Postby nhope » Tue Feb 05, 2013 3:43 am

WildandLee wrote:Thanks all.

I think I will push on a bit further. The book I'm actually reading is called The Night Circus by Erin Morgenstern. I now have a love/hate relationship with it. I want to find out what happens next but am impatient and frustrated with it. The next book I read will be one of those I can't put down. I'm looking for another series I can be obsessed with. Loved the Hunger Games, liked most of the Hush Hush series as well. Can anyone suggest any can't-put-down novels?


If I have a lot of time involved in reading a book and develop the "love-hate relationship" you speak of, I may skip 20 or 30 pages to see if I miss anything important to me. Usually I don't but that probably means I really don't care enough.

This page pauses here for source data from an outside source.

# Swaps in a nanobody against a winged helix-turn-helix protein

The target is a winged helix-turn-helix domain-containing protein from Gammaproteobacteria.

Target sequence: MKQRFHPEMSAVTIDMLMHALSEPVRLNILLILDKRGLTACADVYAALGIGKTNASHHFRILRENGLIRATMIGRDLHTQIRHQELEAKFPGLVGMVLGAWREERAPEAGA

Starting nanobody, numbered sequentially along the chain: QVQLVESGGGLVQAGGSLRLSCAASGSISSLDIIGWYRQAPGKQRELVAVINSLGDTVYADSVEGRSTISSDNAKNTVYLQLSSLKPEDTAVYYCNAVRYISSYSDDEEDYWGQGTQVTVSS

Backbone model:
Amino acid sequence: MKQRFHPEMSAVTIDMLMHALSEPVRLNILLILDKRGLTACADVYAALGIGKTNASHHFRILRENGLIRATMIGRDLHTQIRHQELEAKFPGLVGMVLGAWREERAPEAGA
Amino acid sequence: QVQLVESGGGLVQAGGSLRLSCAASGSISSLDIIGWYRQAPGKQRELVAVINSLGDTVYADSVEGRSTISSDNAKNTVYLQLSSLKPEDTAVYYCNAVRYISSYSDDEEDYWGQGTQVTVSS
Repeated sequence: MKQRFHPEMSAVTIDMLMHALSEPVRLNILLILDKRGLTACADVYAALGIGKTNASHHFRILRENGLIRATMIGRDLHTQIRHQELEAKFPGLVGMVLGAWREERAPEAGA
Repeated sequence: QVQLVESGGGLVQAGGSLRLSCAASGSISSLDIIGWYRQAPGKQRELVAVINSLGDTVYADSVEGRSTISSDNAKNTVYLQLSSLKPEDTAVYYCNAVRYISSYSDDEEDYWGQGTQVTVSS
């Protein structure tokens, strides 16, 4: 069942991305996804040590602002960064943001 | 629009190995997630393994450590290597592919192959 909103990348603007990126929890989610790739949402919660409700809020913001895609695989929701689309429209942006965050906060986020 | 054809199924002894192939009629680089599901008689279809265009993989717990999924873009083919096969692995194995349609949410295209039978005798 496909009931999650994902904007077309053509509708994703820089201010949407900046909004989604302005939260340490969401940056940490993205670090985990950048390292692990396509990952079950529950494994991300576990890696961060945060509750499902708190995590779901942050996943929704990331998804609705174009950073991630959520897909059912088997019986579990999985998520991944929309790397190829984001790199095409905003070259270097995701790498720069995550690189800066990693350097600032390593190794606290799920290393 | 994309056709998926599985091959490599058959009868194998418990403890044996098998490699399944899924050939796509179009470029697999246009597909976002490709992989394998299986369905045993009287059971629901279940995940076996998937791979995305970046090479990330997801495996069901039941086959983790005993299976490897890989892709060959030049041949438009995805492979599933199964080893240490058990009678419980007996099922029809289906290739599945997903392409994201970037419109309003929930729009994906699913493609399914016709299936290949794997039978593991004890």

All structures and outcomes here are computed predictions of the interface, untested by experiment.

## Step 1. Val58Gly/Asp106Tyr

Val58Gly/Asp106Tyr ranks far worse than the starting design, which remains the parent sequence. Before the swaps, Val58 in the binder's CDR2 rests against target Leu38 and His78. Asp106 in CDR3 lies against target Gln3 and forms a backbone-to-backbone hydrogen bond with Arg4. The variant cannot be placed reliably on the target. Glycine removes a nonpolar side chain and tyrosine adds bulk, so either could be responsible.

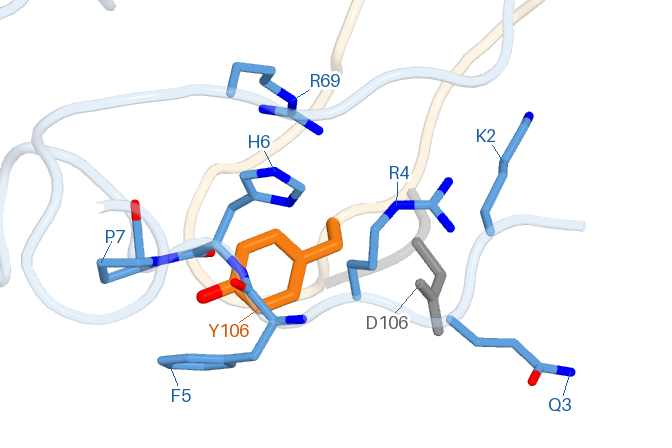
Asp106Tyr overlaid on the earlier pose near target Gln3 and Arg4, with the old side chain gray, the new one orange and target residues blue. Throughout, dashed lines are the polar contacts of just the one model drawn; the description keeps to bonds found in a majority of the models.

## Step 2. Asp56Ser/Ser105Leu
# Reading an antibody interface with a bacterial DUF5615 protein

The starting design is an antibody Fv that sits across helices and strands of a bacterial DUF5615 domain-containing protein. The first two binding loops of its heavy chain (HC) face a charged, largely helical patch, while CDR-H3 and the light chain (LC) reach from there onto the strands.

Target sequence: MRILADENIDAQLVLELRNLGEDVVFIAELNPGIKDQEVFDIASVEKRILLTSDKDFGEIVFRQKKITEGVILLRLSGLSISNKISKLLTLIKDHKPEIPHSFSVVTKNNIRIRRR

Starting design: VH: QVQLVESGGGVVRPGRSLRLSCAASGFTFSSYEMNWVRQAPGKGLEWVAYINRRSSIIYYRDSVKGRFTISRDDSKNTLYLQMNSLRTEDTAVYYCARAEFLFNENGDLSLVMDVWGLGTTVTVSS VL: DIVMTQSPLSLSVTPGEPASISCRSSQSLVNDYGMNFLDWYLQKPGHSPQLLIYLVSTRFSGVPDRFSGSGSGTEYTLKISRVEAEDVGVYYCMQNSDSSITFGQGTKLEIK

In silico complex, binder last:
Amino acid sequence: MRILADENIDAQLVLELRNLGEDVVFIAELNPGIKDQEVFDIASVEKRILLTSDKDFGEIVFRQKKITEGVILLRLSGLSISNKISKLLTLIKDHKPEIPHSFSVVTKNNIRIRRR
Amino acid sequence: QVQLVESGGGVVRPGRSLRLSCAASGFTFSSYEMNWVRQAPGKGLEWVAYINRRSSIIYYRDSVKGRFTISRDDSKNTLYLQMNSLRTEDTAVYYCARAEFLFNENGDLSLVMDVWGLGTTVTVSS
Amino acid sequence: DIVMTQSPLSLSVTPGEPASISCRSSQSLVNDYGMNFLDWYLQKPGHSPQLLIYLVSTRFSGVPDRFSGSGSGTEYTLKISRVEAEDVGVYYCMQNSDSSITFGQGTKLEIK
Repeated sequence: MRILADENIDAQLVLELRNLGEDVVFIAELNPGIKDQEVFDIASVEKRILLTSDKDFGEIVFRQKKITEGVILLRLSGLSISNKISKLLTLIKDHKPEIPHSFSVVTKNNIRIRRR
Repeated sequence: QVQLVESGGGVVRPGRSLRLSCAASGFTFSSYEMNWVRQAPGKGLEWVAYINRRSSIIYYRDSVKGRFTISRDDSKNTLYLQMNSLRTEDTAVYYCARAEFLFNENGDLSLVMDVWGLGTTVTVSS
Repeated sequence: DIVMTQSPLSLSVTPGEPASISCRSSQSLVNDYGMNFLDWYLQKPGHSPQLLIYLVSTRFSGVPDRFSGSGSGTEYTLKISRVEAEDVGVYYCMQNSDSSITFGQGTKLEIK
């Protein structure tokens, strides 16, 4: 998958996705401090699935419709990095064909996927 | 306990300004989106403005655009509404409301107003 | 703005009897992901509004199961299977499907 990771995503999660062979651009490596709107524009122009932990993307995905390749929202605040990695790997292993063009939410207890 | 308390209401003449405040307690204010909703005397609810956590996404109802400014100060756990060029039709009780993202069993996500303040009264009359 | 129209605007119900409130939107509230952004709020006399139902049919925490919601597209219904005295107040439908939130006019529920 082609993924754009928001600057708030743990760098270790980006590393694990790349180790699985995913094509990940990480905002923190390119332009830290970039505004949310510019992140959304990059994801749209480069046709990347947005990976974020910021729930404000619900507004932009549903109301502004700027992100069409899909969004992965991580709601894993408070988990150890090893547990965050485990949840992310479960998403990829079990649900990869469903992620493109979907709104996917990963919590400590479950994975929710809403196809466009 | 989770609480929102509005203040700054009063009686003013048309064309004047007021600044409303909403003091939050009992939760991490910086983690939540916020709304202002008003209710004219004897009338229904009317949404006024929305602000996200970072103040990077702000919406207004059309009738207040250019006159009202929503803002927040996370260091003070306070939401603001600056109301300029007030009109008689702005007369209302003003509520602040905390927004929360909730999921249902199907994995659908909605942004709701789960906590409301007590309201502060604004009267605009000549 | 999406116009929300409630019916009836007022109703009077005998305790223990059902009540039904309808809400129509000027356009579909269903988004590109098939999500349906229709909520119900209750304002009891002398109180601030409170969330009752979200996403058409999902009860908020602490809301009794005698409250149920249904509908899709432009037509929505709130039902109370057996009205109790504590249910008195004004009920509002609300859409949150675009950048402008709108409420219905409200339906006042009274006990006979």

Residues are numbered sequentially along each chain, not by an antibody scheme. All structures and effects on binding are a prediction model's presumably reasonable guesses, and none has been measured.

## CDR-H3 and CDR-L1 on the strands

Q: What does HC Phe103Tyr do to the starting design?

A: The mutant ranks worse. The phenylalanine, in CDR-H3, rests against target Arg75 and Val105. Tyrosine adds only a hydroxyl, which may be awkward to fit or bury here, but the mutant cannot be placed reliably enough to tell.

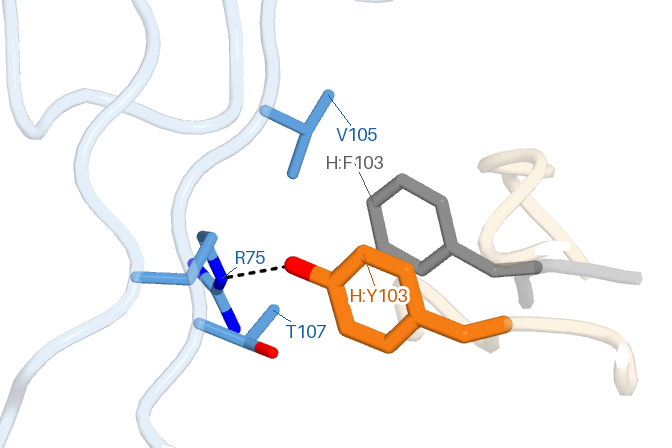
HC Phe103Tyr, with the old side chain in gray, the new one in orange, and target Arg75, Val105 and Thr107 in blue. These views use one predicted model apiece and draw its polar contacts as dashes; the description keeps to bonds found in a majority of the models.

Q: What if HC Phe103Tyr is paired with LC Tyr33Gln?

Sometimes books start of wonderfully then just get dull, don't keep to the initial few chapters, or the writing or character development is lacking. I don't typically finish a book I don't like and don't think that I'll learn anything from the agony of reaching the end because I've read enough bad books in my life to know that time spent isn't worth it.

Your reading preference will change with your age too. I used to love "the great romance" but now they make me ill. Now I like more of a psychological mystery or book that makes me think about life and people.

As far as recommending reading you have to find the types of books that resonate with you or that reflect your questions at the moment. Read the books that when you're finished, you think about the characters for days. And if you want to re-read that book, go ahead.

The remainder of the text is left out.